Sie kam als das dritte von vier Kindern des Ehepaares Geilinger auf Schloss Hirschstein an der Elbe in Sachsen zur Welt, wo ihre Mutter als Köchin und ihr Vater als Melkmeister tätig war. Nach der Trennung ihrer Eltern zog sie mit ihrer Mutter nach Sondershausen in Thüringen, wo sie im Alter von 14 Jahren die Schule abschloss. In ihrer Jugend hegte sie den Traum, im Ausland eine Ausbildung zu machen, doch der Kriegsausbruch ließ diese Pläne platzen. Stattdessen musste sie ein Pflichtjahr in einer Gastwirtschaft am Waldrand in der Stadt Plauen im Vogtland ableisten. Anschließend fand sie eine Anstellung als Kindermädchen in einem Ärztehaushalt in Greiz.
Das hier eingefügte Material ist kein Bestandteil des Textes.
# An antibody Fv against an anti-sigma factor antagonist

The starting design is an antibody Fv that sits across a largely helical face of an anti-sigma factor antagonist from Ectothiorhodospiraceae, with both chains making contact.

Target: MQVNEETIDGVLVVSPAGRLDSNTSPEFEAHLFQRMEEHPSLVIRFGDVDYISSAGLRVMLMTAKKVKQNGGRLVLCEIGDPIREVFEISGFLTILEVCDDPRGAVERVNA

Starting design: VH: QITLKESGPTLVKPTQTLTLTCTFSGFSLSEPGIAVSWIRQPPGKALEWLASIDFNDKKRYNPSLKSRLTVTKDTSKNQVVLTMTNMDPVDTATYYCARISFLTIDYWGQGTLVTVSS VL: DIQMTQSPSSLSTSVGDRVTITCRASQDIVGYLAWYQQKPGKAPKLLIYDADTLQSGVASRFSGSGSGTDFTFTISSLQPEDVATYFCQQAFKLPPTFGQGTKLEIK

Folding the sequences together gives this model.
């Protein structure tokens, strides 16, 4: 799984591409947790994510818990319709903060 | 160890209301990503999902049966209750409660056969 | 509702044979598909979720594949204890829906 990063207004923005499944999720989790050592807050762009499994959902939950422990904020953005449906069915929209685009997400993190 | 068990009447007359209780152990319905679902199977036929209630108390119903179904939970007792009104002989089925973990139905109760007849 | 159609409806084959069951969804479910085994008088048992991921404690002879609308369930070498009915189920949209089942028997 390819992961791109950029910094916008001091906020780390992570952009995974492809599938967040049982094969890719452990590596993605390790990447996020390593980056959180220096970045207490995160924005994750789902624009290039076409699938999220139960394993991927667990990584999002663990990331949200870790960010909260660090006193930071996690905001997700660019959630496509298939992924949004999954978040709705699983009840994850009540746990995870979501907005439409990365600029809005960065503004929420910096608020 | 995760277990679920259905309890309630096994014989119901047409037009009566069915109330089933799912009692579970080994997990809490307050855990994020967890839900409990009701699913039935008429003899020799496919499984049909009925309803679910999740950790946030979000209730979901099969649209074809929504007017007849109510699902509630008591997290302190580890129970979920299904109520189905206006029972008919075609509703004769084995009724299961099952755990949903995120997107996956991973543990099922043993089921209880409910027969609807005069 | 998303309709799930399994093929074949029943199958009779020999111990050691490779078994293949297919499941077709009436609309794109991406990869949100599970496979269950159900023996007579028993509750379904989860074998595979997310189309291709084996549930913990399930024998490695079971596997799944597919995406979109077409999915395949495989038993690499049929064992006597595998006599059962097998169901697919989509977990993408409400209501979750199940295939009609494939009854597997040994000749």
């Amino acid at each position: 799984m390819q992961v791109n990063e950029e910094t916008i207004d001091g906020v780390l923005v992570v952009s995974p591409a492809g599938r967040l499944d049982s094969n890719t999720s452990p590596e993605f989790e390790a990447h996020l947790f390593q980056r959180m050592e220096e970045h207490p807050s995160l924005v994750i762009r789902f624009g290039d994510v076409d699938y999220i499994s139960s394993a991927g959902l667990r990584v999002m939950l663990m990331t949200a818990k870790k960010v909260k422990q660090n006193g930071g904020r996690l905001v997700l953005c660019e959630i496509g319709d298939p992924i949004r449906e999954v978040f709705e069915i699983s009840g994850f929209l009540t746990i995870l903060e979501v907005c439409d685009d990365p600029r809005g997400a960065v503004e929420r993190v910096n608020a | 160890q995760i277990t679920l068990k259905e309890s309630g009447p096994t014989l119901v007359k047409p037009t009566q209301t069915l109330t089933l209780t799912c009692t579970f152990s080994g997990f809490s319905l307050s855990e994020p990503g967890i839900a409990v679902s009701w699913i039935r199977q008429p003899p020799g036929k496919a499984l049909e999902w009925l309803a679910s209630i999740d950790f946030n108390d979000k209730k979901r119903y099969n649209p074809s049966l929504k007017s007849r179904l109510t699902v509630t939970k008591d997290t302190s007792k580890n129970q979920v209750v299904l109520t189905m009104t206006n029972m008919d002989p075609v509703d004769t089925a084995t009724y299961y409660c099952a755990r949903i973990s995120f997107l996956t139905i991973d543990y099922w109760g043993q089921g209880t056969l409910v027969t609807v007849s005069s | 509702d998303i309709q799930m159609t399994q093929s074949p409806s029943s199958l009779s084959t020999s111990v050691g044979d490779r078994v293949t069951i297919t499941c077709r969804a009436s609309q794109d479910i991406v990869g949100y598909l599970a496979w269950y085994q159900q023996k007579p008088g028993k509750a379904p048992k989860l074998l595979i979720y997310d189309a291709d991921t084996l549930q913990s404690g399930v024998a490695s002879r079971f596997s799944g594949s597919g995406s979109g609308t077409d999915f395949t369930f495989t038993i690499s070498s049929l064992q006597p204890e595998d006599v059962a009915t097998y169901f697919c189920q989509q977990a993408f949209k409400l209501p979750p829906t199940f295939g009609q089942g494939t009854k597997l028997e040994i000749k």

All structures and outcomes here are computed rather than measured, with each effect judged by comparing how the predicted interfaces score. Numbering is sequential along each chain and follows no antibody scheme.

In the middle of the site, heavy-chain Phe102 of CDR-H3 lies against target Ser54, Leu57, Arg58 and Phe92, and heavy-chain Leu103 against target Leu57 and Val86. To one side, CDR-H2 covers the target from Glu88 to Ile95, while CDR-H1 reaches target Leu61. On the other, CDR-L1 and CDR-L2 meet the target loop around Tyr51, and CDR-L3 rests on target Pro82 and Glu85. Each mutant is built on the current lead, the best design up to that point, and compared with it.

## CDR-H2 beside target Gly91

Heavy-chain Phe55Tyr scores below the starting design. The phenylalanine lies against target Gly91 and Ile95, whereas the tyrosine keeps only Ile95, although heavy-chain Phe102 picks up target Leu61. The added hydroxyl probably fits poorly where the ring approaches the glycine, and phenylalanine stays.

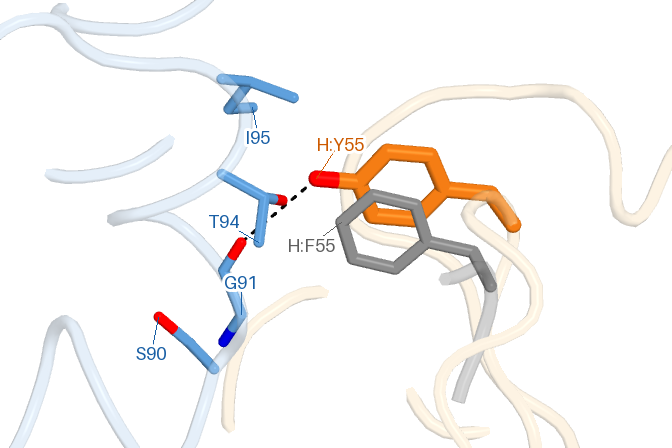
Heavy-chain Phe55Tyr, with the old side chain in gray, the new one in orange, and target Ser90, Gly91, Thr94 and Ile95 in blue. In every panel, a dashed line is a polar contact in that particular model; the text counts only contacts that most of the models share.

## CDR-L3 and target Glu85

Nach dem Tod ihres Bruders im Krieg kehrte sie nach Sondershausen zurück, um ihrer Mutter Unterstützung zu bieten. In der Wäscherei des Krankenhauses arbeitend, lernte sie zufällig ihren späteren Ehemann Hans Oschmann kennen, der dort Reparaturen an der Heizungsanlage durchführte. 1947 heirateten die beiden und zogen in eine kleine Wohnung in Riethnordhausen. 1948 kam ihr Sohn und 1951 ihre Tochter zur Welt. Das Paar entschloss sich, mit den beiden Kindern in den Westen zu fliehen. Zunächst fanden sie Unterkunft in einem Lager in Westberlin, bevor sie in ein Auffanglager in Dillingen an der Donau gelangten. 1953 wurde dort eine weitere Tochter geboren.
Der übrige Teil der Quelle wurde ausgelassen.